Los árboles se ladearon cuando el duro brazo bronceado se deslizó bajo las rodillas para levantarla y, un instante después, los hombros de Laura estaban apretados contra la hierba. Miró el rostro de Rye enmarcado por el cielo azul, luego, su virilidad que se balanceaba y, de inmediato se estiró para asirla y guiarla a su lugar… Él era como terciopelo sólido, ella, líquida, y la primera embestida fue para Laura una explosión de deseo que no había experimentado desde la última vez que celebró el acto con Rye. Y entonces comenzó, rítmico y fluido. Y dejaron de ser él y ella para ser, sencillamente, ellos… uno.
Se arquearon juntos bajo el sol estival que se derramaba sobre la espalda de él, mientras se movía proyectando una sombra cambiante sobre el rostro y los hombros de Laura. El diente de ballena se balanceaba desde la clavícula al hueco del cuello de la mujer y siguió, luego, golpeando como un péndulo contra el mentón.
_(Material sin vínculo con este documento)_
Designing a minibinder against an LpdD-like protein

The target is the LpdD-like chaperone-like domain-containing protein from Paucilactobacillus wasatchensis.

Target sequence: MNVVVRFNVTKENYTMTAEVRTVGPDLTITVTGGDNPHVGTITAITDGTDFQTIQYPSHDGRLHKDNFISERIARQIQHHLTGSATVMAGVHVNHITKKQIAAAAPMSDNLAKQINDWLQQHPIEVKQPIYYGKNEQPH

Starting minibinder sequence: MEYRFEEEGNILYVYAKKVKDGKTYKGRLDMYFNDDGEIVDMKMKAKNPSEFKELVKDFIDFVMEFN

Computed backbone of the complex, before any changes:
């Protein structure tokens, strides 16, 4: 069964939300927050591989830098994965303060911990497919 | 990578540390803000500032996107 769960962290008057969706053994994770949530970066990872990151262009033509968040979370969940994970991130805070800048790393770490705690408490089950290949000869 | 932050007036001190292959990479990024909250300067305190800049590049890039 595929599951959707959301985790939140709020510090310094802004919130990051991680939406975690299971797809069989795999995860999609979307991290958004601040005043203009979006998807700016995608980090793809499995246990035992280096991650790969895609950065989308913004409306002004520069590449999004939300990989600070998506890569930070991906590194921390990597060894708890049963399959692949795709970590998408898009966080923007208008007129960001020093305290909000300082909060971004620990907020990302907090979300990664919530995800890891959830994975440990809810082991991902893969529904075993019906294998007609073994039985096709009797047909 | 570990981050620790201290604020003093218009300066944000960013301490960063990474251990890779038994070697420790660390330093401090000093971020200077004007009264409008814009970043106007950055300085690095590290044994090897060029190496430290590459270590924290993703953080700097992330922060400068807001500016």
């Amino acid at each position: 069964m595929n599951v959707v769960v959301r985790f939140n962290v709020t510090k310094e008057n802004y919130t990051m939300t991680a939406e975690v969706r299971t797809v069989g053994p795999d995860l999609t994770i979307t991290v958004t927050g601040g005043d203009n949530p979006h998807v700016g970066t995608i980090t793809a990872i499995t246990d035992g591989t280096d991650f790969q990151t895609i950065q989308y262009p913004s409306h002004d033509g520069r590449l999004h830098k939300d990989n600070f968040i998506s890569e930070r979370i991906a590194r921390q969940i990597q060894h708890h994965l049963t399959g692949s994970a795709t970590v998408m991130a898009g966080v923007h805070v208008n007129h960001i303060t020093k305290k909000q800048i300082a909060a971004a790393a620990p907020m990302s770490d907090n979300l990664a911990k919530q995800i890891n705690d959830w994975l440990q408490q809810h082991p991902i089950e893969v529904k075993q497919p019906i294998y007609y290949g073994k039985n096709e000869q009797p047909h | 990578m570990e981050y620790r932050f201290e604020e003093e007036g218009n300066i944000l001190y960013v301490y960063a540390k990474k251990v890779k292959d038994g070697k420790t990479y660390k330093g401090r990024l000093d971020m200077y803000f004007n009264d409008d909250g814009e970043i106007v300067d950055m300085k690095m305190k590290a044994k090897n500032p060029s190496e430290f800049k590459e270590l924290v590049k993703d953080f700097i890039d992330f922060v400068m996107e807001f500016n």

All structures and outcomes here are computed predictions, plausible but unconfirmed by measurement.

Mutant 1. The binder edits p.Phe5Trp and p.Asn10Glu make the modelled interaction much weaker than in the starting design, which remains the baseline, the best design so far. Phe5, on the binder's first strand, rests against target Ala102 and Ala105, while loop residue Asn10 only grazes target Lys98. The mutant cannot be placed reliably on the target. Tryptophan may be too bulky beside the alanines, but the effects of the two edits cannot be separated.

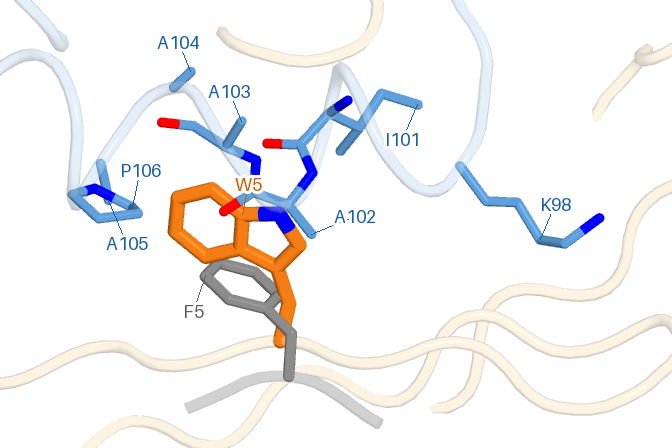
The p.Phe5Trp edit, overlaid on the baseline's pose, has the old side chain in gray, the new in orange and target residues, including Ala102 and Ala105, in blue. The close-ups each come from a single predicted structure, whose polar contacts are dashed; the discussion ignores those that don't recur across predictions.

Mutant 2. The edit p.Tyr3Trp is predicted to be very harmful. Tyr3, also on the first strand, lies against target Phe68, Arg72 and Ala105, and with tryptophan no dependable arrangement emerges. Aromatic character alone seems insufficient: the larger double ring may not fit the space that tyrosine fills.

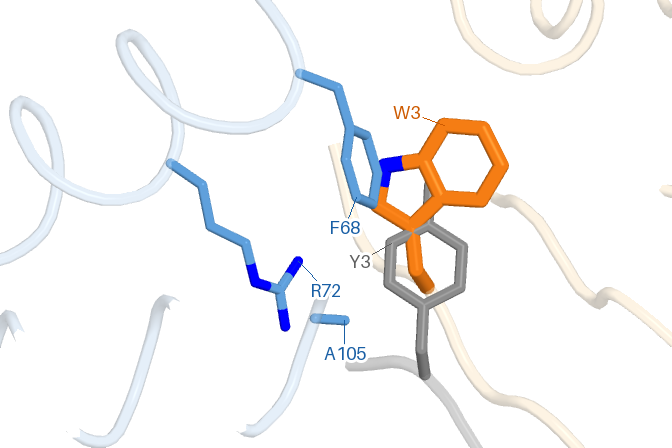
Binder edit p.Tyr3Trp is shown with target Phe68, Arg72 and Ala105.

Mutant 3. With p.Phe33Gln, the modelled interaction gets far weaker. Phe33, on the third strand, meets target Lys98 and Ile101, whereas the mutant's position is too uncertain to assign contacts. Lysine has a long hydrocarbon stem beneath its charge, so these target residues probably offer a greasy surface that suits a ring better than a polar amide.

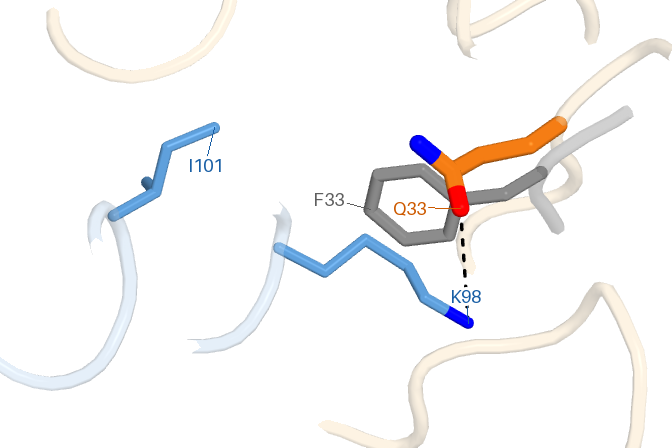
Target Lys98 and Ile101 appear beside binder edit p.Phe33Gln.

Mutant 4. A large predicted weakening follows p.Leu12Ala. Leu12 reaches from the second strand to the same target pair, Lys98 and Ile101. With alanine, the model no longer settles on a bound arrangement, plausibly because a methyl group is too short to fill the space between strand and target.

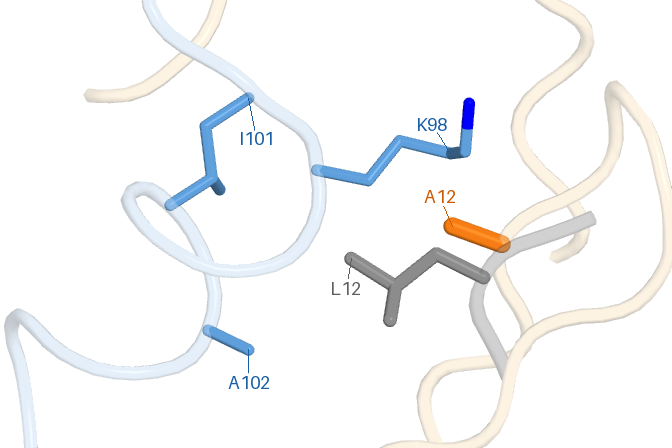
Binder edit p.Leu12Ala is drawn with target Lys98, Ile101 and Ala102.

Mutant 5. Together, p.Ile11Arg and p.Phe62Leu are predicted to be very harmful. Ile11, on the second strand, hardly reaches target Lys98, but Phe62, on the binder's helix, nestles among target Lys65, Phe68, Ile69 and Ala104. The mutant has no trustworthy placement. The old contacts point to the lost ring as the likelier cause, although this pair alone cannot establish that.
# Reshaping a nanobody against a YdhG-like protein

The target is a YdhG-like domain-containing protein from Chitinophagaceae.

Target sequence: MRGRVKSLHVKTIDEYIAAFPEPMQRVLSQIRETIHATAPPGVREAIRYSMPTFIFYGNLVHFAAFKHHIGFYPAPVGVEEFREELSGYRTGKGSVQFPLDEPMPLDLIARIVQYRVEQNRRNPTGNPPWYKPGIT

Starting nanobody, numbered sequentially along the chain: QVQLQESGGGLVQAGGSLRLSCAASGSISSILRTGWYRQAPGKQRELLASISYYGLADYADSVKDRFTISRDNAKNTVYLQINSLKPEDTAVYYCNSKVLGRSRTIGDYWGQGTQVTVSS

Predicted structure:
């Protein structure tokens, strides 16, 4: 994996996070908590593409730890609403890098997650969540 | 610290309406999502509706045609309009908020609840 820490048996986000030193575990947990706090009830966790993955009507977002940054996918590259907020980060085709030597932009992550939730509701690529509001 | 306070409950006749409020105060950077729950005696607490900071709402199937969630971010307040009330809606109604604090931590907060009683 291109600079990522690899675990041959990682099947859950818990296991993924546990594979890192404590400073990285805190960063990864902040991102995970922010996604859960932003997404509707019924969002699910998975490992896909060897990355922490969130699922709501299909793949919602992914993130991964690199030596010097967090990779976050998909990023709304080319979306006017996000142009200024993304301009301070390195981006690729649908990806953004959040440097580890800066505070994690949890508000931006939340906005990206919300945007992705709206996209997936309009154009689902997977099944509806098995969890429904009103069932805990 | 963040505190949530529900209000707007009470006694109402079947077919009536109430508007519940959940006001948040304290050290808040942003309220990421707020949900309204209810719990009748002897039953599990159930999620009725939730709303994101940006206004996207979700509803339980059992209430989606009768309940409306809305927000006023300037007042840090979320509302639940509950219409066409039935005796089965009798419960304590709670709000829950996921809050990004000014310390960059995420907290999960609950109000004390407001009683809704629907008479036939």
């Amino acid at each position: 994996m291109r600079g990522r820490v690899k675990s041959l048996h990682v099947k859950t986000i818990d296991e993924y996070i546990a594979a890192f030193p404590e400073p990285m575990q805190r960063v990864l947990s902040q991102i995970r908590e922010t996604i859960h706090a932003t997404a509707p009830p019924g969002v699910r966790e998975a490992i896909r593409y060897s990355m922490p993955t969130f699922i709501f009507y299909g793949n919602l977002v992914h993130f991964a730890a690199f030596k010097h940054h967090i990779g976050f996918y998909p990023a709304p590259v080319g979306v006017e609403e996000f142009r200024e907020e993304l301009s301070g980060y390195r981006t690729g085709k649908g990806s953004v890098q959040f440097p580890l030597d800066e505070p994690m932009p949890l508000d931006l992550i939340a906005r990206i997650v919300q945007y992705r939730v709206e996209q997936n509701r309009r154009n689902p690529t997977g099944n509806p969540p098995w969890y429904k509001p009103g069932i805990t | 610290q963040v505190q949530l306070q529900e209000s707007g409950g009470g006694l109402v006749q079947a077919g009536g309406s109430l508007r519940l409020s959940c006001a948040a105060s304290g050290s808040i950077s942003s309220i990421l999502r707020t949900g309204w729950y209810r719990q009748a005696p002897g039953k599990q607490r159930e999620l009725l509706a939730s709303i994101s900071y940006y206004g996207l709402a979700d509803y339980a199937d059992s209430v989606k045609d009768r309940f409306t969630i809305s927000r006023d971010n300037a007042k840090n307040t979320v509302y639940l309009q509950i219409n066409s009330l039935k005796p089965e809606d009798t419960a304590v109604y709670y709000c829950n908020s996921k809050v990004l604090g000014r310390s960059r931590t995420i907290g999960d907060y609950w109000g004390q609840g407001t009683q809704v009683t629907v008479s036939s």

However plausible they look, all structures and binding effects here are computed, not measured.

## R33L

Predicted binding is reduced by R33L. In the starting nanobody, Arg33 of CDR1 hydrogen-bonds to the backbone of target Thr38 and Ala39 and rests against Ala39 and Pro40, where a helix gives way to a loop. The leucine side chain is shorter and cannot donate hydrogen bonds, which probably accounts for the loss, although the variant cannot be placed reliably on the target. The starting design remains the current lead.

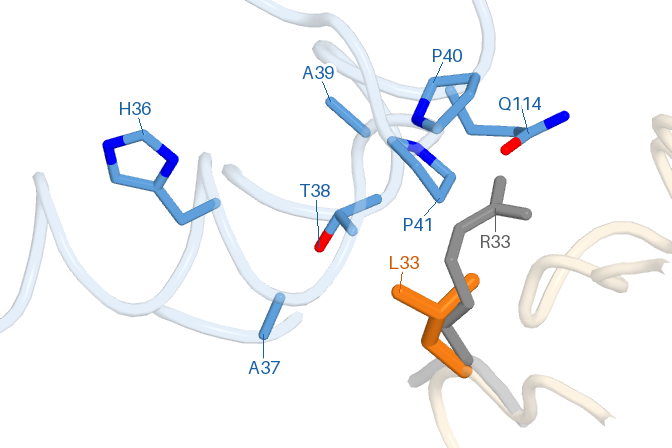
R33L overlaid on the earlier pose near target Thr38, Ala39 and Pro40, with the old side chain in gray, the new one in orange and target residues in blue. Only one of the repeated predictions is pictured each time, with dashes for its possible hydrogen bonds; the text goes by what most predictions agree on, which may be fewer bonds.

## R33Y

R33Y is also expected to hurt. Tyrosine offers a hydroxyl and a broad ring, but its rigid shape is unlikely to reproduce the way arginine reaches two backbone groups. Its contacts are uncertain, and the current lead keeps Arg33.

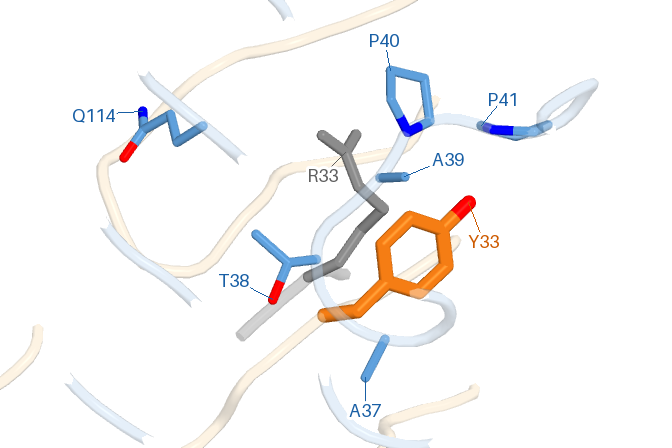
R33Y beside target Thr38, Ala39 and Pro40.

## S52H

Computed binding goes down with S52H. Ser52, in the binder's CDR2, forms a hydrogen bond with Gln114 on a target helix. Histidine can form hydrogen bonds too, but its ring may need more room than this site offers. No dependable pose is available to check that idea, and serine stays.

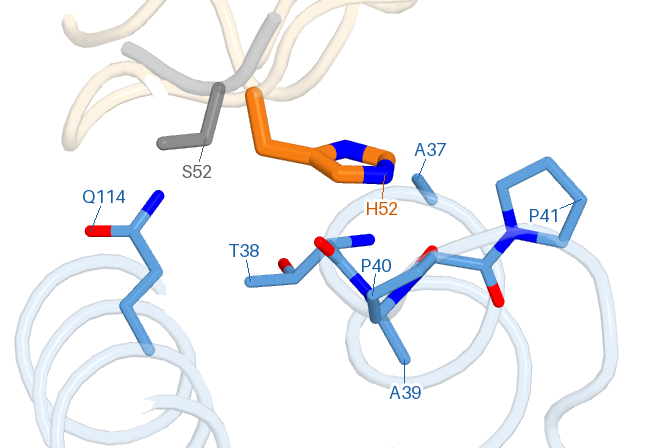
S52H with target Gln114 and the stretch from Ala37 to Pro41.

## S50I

Laura se elevaba, saliendo al encuentro de cada embestida, contemplando el placer en el rostro de Rye, que desnudaba los dientes y aspiraba el aire a grandes sorbos trémulos. Él bajó la cabeza para ver cómo se unían los cuerpos, y Laura también. Cuando aceleró el ritmo, las briznas pincharon los hombros de la mujer, y su cabeza se apretó con más fuerza contra la tierra. Cerró los ojos y cabalgó con él las olas a medida que el cuerpo de Rye provocaba la respuesta del suyo. Fue creciendo y quemando, hasta que empezaron los abrazos internos y un grito ronco brotó de su garganta. Cuando se aproximaba su propio climax, Rye gimió y la embistió con tal fuerza que Laura resbaló debajo de él sobre la tierra, y, sin darse cuenta, se aferró de puñados de hierba en busca de algo a lo cual sujetarse.
Recibió cada gramo de fuerza hasta que su cuerpo se estremeció y alcanzó la plenitud. El grito de Rye flotó sobre el prado mientras se derramaba en ella, y el estremecimiento final le hizo brotar una lluvia chispeante de sudor, que le brilló sobre los hombros.
Cayó sobre los pechos de ella, exhausto, y se quedó así, jadeando hasta que percibió la risa silenciosa que elevaba el pecho de Laura. Levantó la cabeza para mirarla a los ojos.